More specifically, the goals are to:
The training data that is the basis for this report, can be downloaded from the Coursera Site. It contains text files from news, blogs and twitter messages in four languages (English, German, Russian, Finnish). For this exercise we will only consider English text files. As a first step, we have a look at the file and their size.
setwd("~/coursera/capstone/final/en_US/")
file.info(dir())[,1:2]
## size isdir
## en_US.blogs.txt 210160014 FALSE
## en_US.news.txt 205811889 FALSE
## en_US.twitter.txt 167105338 FALSE
Some basics statistics are provided in R by using the stringi package.
library(stringi)
blogs <- stri_read_lines("~/coursera//capstone/final/en_US/en_US.blogs.txt")
stri_stats_general(blogs)
## Lines LinesNEmpty Chars CharsNWhite
## 899288 899288 206824382 170389539
rm(blogs)
news <- stri_read_lines("~/coursera//capstone/final/en_US/en_US.news.txt")
stri_stats_general(news)
## Lines LinesNEmpty Chars CharsNWhite
## 1010242 1010242 203223154 169860866
rm(news)
Already from considering a subset of the actual data, it is possible to obtain information on word and bigram frequencies of the whole data set. For this report, we choose a subset of 5000 lines per file.
connection <- file("~/coursera//capstone/final//en_US/en_US.twitter.txt", "r", encoding = "UTF-8")
myTwitter <- readLines(connection,5000)
close(connection)
connection <- file("~/coursera//capstone/final//en_US/en_US.blogs.txt", "r", encoding = "UTF-8")
myBlogs <- readLines(connection,5000)
close(connection)
connection <- file("~/coursera//capstone/final//en_US/en_US.news.txt", "r", encoding = "UTF-8")

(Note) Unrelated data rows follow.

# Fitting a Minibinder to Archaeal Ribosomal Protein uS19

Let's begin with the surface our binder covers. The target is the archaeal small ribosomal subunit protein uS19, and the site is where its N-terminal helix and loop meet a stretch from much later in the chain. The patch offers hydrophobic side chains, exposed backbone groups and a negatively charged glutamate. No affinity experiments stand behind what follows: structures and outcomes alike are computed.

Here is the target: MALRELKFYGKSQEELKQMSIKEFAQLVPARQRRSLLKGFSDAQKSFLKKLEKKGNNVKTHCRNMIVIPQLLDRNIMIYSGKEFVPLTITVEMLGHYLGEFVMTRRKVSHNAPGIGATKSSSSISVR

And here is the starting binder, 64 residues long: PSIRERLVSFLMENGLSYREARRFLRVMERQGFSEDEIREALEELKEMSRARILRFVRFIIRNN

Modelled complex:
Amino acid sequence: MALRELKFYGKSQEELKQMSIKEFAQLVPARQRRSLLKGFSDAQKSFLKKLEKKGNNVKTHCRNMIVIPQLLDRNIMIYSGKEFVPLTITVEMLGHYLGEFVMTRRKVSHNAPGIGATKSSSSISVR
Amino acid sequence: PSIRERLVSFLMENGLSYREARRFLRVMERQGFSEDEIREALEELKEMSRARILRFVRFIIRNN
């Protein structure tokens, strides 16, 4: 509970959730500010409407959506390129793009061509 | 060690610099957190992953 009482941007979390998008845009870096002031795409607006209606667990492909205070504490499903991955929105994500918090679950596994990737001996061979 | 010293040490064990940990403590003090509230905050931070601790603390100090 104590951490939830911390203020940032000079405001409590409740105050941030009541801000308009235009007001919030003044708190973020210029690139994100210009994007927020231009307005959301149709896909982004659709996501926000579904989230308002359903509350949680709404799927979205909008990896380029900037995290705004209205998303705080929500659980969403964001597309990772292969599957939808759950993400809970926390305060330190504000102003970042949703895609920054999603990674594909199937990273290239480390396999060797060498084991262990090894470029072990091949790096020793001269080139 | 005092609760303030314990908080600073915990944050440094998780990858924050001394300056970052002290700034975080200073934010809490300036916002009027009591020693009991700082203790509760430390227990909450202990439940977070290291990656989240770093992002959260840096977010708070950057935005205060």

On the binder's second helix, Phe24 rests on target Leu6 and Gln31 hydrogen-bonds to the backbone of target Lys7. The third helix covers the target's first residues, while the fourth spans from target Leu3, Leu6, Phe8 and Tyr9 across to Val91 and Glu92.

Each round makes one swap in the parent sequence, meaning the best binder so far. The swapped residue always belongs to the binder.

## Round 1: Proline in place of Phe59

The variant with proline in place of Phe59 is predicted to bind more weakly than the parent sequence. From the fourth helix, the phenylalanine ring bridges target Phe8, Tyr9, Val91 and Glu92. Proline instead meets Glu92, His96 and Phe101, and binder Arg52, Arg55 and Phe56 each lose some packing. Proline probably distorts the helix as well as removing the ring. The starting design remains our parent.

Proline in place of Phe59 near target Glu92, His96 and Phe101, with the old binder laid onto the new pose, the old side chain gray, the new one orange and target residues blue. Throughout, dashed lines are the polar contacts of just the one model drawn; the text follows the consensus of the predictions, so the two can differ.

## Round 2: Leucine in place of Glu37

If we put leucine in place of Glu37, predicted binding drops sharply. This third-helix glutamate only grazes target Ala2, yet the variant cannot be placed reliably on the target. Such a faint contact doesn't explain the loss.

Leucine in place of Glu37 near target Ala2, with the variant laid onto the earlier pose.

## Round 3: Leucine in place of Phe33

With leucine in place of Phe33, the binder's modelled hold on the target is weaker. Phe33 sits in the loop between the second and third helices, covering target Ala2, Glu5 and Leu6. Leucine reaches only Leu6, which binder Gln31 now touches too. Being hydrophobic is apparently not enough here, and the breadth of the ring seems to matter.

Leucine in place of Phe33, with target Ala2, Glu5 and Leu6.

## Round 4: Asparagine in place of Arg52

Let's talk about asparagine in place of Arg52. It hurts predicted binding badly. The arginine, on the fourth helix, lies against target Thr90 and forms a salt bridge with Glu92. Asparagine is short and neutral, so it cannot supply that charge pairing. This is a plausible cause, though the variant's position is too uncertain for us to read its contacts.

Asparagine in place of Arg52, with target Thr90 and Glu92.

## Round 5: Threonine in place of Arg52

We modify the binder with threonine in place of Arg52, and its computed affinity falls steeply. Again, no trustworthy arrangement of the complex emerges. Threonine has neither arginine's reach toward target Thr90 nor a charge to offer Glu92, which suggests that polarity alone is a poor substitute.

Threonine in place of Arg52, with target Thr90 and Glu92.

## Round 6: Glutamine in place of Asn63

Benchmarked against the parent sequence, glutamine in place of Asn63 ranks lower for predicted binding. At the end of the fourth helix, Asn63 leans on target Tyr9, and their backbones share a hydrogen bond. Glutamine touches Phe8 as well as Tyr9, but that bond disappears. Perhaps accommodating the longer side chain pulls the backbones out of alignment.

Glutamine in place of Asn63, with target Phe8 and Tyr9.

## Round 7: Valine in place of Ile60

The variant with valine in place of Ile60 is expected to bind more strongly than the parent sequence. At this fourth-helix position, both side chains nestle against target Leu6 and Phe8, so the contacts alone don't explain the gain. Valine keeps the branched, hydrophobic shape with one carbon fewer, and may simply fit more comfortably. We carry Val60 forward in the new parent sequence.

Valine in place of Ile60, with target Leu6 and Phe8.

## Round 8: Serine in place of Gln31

myNews <- readLines(connection,5000)
close(connection)
The tm package provides a very useful set of functions for text mining. After copying the files in one corpus, i.e. into one object database for text files, we perform some basic pre-processing steps for cleaning the files. For the moment, we choose to remove punctuations, to transform all content to lower cases and strip the lines of texts of any additional white spaces. We explicitly decide to leave numbers and stopwords, since they contain typical input when typing a text.
library(NLP)
library(tm)
myCorpus <- Corpus(VectorSource(myTwitter))
myCorpus <- tm_map(myCorpus, removePunctuation)
myCorpus <- tm_map(myCorpus, content_transformer(tolower))
myCorpus <- tm_map(myCorpus, stripWhitespace)
The same steps are performed for all three files.
In order to get familiar with the data, we transform each text file into matrices of frequent terms and bigrams.
tdm <- TermDocumentMatrix(myCorpus)
freq <- rowSums(as.matrix(tdm))
ordered <- order(freq)
freq[tail(ordered,n=10)]
## have your are this with that for and you the
## 333 334 335 358 368 531 800 911 1136 1959
The result for the most frequent terms is as expected consisting mostly of stopwords.
BigramTokenizer <- function(x)
unlist(lapply(ngrams(words(x), 2), paste, "", collapse = " "), use.names = FALSE)
tdm2 <- TermDocumentMatrix(myCorpus, control = list(tokenize = BigramTokenizer))
freq <- rowSums(as.matrix(tdm2))
wf <- data.frame(word=names(freq), freq=freq)
The same holds for the bigrams with a frequency of larger than 50.
library(ggplot2)
p <- ggplot(subset(wf, freq>50), aes(word, freq))
p <- p + geom_bar(stat="identity", fill="blue", colour="darkblue")
p <- p + theme(axis.text.x=element_text(angle=45, hjust=1))
p
In order to avoid memory and performance problems, I intend to do the pre-processing with python and to perform the final analysis in R. In order to get rid of misspelled words and wrong encodings, I will try to remove sparse bigrams and words that contain letters more than three times. In addition, a profanity dictionary will be used to remove the corresponding words.